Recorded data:
---*---

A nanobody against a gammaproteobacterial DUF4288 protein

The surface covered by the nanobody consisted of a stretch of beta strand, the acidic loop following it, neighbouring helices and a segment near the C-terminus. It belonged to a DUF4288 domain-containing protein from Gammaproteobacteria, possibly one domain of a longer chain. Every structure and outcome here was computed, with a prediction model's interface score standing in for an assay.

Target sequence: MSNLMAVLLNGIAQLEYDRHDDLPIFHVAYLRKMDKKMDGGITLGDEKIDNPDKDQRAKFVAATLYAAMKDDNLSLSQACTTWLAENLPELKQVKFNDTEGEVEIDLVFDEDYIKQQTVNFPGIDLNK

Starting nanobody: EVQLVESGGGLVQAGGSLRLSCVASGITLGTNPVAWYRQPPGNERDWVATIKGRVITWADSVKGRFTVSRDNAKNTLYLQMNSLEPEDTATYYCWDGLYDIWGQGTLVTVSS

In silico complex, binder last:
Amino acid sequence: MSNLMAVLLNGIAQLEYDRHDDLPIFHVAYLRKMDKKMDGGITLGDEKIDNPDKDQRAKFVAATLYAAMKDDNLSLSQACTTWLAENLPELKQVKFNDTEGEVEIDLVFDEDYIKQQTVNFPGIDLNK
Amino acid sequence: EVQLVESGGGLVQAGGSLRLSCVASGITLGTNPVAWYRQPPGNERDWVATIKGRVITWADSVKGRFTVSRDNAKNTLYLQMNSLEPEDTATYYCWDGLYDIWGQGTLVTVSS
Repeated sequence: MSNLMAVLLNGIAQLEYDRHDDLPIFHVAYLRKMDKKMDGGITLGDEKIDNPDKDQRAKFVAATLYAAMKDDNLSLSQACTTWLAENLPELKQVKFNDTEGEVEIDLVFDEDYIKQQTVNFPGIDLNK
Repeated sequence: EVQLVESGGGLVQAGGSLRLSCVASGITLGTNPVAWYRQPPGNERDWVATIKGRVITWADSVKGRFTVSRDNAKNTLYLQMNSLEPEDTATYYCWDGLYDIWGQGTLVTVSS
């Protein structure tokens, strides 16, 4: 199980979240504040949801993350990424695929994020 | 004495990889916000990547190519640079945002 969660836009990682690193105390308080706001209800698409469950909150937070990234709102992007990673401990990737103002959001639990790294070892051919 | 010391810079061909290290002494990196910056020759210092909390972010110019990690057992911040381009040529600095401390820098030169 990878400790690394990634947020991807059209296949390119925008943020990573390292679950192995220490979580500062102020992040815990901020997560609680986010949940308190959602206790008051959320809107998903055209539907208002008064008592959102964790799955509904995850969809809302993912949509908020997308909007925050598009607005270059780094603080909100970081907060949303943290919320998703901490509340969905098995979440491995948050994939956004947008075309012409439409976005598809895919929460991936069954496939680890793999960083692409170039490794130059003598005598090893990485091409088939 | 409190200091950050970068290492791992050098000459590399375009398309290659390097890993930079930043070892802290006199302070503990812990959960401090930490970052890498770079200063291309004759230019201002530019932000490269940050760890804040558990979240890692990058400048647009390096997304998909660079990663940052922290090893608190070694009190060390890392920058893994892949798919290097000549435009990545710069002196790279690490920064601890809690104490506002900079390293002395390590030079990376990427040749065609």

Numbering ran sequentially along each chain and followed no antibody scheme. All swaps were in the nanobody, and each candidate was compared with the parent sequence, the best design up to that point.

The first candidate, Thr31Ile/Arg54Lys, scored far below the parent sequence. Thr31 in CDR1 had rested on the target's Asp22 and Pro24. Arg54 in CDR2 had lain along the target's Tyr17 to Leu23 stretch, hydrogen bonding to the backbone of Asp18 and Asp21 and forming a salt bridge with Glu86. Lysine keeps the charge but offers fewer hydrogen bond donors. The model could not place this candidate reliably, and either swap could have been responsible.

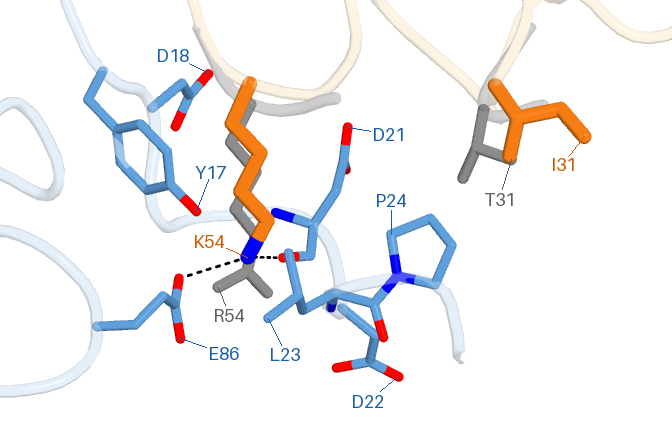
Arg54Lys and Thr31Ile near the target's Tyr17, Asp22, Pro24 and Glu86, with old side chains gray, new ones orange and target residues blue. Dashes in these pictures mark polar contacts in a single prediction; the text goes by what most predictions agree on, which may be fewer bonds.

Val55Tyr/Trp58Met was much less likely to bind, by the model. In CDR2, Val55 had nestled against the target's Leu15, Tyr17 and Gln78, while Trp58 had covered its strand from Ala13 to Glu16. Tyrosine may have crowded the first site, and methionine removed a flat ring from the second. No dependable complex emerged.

---*---

### Try it
Report each line of the entries where the word "Repeated" occurs.

### Task result
Repeated sequence: MSNLMAVLLNGIAQLEYDRHDDLPIFHVAYLRKMDKKMDGGITLGDEKIDNPDKDQRAKFVAATLYAAMKDDNLSLSQACTTWLAENLPELKQVKFNDTEGEVEIDLVFDEDYIKQQTVNFPGIDLNK
Repeated sequence: EVQLVESGGGLVQAGGSLRLSCVASGITLGTNPVAWYRQPPGNERDWVATIKGRVITWADSVKGRFTVSRDNAKNTLYLQMNSLEPEDTATYYCWDGLYDIWGQGTLVTVSS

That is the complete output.